Based on your assumptions, this new asset value 3000 gets added to the asset value, the (new) current Accum Depn 9000 gets reversed and these two combined get posted to the BS Equity revaluation reserve 12000.

So you now have an asset worth 3000 with zero Accum Depn, yet it has already generated to the P&L 11000 worth of expense (deduction) and potentially could generate another 3000 in P&L expense (deduction) - so a total of 14000. Meanwhile the BS Equity revaluation reserve holds with regards to this asset 18000 in value (for an asset worth 3000).

Then the idea behind the move is flawed.

Assets get written off.

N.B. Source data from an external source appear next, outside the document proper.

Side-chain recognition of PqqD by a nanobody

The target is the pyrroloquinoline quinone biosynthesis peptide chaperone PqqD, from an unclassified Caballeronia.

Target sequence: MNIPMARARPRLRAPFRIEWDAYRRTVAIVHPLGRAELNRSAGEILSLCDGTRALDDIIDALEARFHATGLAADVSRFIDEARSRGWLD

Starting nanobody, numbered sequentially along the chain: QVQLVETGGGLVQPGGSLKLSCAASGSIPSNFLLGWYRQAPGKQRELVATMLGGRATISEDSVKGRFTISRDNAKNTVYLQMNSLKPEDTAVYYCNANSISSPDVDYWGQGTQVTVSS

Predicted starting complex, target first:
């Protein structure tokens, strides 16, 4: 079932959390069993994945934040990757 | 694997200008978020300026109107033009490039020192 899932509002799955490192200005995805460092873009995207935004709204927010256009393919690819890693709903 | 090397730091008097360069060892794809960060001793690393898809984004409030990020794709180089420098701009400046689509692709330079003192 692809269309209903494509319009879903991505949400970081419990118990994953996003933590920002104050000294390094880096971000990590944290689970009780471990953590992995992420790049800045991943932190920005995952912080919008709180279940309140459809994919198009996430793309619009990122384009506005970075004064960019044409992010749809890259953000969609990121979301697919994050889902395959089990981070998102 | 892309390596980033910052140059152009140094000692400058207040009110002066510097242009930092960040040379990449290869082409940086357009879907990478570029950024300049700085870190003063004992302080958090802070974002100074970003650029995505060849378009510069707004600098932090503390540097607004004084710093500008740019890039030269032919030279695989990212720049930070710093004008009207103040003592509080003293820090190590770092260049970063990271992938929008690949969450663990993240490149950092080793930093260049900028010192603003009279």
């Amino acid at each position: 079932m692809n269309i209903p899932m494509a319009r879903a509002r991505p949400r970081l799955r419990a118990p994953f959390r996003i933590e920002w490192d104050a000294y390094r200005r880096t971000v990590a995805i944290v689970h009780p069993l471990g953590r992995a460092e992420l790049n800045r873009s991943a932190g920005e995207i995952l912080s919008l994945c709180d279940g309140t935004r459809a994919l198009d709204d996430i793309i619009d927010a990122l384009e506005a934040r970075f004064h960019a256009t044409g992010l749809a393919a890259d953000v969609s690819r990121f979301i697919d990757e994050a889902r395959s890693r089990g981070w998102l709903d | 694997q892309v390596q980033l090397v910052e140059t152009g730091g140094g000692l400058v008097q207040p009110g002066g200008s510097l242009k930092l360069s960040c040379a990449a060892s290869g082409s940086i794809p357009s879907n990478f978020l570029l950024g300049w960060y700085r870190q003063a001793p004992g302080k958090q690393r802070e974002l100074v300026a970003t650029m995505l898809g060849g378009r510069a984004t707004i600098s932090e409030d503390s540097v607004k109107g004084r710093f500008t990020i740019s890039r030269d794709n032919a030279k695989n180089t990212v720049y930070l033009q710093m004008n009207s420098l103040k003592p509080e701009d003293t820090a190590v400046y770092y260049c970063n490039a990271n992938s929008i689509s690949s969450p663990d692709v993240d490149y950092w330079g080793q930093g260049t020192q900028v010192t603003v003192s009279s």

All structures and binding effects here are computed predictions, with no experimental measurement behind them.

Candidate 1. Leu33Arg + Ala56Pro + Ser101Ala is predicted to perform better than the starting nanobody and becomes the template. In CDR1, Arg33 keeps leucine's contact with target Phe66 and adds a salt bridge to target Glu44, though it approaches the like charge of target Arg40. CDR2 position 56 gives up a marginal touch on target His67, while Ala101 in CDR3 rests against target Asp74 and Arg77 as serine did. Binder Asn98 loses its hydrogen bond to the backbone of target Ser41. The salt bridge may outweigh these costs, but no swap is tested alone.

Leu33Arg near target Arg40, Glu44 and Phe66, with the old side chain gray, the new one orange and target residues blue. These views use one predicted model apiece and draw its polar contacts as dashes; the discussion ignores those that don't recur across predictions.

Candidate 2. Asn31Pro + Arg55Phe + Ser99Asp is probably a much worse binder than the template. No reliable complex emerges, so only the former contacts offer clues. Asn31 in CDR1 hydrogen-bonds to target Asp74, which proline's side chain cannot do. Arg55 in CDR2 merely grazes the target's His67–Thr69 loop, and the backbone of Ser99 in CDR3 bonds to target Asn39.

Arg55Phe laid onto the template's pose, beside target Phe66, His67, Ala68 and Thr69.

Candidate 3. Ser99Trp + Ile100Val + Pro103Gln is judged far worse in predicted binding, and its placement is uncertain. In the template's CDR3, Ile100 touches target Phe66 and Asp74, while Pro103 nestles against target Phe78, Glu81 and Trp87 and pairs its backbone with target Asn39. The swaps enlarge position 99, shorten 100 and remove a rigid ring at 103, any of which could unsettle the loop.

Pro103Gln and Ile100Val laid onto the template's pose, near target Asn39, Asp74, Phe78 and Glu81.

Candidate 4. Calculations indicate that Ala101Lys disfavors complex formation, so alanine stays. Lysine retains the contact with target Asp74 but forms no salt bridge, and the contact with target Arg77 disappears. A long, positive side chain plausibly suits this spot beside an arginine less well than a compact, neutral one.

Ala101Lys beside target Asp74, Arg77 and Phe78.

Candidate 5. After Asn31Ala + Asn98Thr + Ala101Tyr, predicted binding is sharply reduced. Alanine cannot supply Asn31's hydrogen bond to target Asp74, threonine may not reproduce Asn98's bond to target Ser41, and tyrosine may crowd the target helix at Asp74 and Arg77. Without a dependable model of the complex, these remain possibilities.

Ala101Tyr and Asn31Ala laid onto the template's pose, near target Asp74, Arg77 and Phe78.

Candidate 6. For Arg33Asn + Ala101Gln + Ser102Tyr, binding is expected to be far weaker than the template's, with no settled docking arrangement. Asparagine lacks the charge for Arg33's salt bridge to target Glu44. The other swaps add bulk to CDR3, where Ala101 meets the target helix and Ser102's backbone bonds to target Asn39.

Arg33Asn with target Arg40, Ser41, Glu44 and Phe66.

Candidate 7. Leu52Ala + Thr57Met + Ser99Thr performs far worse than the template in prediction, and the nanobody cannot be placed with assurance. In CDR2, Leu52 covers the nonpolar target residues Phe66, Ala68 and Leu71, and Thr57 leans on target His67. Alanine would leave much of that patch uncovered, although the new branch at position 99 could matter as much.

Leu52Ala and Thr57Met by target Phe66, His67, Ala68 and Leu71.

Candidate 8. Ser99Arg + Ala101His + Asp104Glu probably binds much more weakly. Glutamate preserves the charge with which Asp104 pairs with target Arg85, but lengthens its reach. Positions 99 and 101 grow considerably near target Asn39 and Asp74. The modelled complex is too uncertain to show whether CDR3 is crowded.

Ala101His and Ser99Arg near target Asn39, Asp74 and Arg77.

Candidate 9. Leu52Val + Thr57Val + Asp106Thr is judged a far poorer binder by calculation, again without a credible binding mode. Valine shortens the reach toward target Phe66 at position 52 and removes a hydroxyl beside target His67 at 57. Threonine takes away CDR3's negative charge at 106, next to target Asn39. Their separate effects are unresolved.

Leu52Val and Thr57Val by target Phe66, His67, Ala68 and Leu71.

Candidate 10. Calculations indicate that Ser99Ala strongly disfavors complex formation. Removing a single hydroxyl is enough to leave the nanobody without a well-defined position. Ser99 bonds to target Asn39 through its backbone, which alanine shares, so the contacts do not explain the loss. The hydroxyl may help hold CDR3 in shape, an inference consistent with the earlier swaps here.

Accumulated depreciation is (a) not an asset and (b) an arbitrary calculation so how can something mathematical be written off.

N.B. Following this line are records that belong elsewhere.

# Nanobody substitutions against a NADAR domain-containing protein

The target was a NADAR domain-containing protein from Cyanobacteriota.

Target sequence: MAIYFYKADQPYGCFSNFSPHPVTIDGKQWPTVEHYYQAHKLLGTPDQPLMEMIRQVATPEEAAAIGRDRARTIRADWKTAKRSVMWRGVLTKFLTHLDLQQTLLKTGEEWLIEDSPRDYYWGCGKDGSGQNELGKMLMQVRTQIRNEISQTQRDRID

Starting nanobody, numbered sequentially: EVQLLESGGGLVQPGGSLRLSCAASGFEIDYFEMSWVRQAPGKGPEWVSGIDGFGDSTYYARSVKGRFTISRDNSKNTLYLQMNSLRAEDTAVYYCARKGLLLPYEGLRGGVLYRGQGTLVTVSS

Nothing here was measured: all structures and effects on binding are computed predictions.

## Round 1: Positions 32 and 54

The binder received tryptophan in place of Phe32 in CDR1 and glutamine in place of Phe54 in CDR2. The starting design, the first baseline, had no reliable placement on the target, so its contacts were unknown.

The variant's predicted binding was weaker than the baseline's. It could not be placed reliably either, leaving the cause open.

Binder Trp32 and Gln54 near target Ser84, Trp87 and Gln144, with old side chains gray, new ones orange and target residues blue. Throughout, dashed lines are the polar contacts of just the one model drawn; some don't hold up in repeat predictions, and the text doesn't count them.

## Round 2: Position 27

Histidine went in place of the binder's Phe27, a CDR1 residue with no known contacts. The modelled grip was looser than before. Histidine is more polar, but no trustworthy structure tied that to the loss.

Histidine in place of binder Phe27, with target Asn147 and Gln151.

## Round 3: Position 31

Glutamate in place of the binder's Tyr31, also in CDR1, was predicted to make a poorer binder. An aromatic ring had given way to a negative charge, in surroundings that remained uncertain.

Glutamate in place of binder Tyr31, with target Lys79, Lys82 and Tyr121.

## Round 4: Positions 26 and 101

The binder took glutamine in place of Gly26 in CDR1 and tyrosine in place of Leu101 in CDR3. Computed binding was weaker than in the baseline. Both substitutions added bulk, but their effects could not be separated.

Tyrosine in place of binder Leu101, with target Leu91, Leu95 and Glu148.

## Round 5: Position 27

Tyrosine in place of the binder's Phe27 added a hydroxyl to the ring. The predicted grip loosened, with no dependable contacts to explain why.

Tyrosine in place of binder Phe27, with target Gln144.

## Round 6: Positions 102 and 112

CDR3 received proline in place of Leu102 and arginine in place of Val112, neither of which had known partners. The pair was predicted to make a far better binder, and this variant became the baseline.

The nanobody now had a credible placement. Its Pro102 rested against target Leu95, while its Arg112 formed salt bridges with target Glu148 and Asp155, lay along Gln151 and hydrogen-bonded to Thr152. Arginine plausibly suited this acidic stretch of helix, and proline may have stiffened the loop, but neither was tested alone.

But as disclosed - that illustration is flawed (and as you will discover) due to rigidity of the control accounts.
Most sub-accounts (customer, supplier, inventory) only fall under one control accounts, however a fixed assets sub account falls under two control accounts - Fixed Assets and Accumulated Depreciation - hence the inability to journalise directly to Accumulated Depreciation.

No it is definitely not. You can’t create an artificial asset value (1650) to achieve an actual book value (1200). What if the current depreciation is 850, this would imply that you need an artificial asset value of 2050 to achieve the same book value of 1200. This 2050 would be a complete falsity - not only is it a 71% overstatement of the assets value but also (and more importantly) this would allow an asset worth 1200 to be accumulatively depreciated up to 2050.

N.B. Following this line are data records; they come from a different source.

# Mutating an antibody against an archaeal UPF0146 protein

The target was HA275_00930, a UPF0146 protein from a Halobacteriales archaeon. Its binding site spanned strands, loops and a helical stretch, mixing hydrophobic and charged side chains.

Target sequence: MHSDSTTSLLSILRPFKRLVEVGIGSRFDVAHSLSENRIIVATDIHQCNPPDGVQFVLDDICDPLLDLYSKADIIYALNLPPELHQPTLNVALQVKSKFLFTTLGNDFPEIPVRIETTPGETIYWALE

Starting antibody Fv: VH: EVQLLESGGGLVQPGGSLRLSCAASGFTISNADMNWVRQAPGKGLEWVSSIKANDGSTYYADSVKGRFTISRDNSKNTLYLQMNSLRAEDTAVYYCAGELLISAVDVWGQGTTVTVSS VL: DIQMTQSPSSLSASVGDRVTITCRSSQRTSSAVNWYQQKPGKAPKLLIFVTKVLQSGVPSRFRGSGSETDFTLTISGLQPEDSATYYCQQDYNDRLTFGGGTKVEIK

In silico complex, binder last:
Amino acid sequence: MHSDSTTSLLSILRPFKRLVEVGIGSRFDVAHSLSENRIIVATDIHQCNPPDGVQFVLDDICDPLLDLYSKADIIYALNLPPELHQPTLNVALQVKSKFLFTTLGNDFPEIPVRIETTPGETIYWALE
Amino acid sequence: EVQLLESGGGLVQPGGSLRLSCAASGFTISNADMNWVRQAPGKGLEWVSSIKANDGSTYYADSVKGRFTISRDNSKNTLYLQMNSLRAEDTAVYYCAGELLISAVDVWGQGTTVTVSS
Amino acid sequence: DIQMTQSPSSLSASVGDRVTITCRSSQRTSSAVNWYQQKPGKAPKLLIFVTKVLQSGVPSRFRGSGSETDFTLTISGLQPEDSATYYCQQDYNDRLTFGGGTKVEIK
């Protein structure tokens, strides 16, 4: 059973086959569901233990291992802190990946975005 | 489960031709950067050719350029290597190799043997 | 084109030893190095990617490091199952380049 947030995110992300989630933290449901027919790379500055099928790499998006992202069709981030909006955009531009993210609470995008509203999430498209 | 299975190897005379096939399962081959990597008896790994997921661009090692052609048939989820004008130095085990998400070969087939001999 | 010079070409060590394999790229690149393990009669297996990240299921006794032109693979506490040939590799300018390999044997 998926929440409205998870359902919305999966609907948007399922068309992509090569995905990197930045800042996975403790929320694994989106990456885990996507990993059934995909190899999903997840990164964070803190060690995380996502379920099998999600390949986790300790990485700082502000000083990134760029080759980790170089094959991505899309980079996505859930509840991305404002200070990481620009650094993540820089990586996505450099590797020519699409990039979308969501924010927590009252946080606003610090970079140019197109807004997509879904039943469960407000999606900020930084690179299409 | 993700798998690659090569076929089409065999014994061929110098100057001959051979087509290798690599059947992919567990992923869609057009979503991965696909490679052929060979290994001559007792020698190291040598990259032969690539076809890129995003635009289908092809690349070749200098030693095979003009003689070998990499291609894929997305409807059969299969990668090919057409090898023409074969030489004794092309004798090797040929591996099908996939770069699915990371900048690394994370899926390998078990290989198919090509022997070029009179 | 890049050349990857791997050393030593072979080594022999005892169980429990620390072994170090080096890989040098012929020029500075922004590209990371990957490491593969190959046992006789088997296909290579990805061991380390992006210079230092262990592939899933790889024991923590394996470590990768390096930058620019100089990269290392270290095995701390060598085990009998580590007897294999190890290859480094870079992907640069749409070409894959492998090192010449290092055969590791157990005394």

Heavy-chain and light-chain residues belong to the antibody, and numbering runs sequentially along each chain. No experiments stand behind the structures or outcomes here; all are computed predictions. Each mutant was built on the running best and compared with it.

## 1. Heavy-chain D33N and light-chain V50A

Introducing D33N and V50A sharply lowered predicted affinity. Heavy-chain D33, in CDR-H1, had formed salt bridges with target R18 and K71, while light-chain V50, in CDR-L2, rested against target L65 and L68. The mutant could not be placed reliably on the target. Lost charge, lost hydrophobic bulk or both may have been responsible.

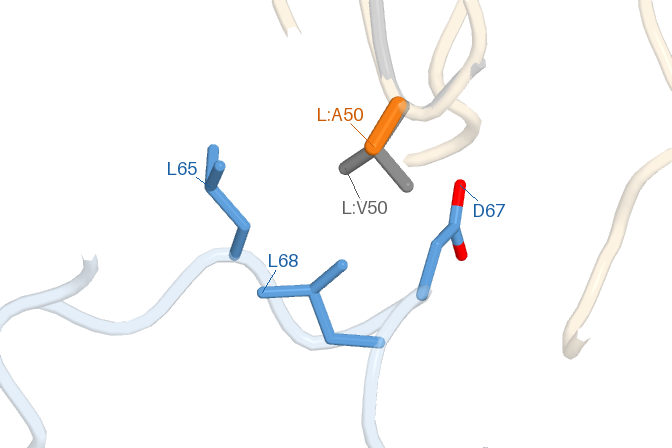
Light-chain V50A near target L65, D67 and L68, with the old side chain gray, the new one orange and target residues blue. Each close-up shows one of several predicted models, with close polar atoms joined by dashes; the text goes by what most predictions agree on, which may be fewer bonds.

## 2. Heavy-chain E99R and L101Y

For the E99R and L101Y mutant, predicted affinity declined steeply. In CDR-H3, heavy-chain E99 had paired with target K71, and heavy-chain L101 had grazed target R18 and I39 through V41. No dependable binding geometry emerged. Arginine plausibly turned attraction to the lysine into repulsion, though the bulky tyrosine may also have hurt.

@OLUBOYE you could achieve with this I’m sure. But a “revaluated” asset has to have a new record of depreciation started.

For example let say you are converting an asset used by the business into an investment property and want the asset revaluated to show the real value. Don’t you think it best to start a whole depreciation record again after the revaluation and reclassification?

But all the same it good to be able to directly involve the accumulated depreciation in journals.

Revaluation also mean change in accounting estimate for depreciation and therefore a start from scratch in depreciation calculation prospectively

Honestly I don’t know why all these confusion things were implemented but that the practice. :smiley: :

@Brucanna yeah it so confusing. But that the practice. So basically the idea is to begin accumulating depreciation for the revalued asset.

Agreed, but not by transferring the existing Accum Depn (an accumulated arbitrary expense) to Equity.

Agreed again, but only after reversing / cancelling out the previous Accum Depn - exactly the same as if you had disposed of the first asset and then acquired a replacement asset - you disposed of the first valuation (cost + depn) and acquired a replacement valuation.

Only because the logic is being polluted by trying to convert a stored accumulated expense into Equity. Depreciation is only a calculation, so therefore, how can a calculation become Equity.

Just look at the simple maths- an asset gets revalued from 5000 to 9000, therefore the Equity asset revaluation accounts becomes 4000, you can’t combine that movement in asset value with a stored accumulated expense value of 2000 to become 6000 as the actual revaluation is only 4000 - the Equity asset revaluation account is distorted / inflated by 2000.

Perhaps a profit stripping practice but not an accounting standards practice.

Absolutely nothing wrong with that idea as it stands, but the problem lies within the treatment of the pre-existing Accum Depn, (an arbitrary expense becoming Equity) not the revaluation in itself.

@lubos is aware of the requirement to allow journal entries transferring the credit to the depreciation expense account resulting from the adjustment to accumulated depreciation on revaluation of a fixed asset to an asset revaluation reserve account.

Great @tony

@Abeiku - did you take special note of @tony comment:

“to allow journal entries transferring the credit to the depreciation expense account”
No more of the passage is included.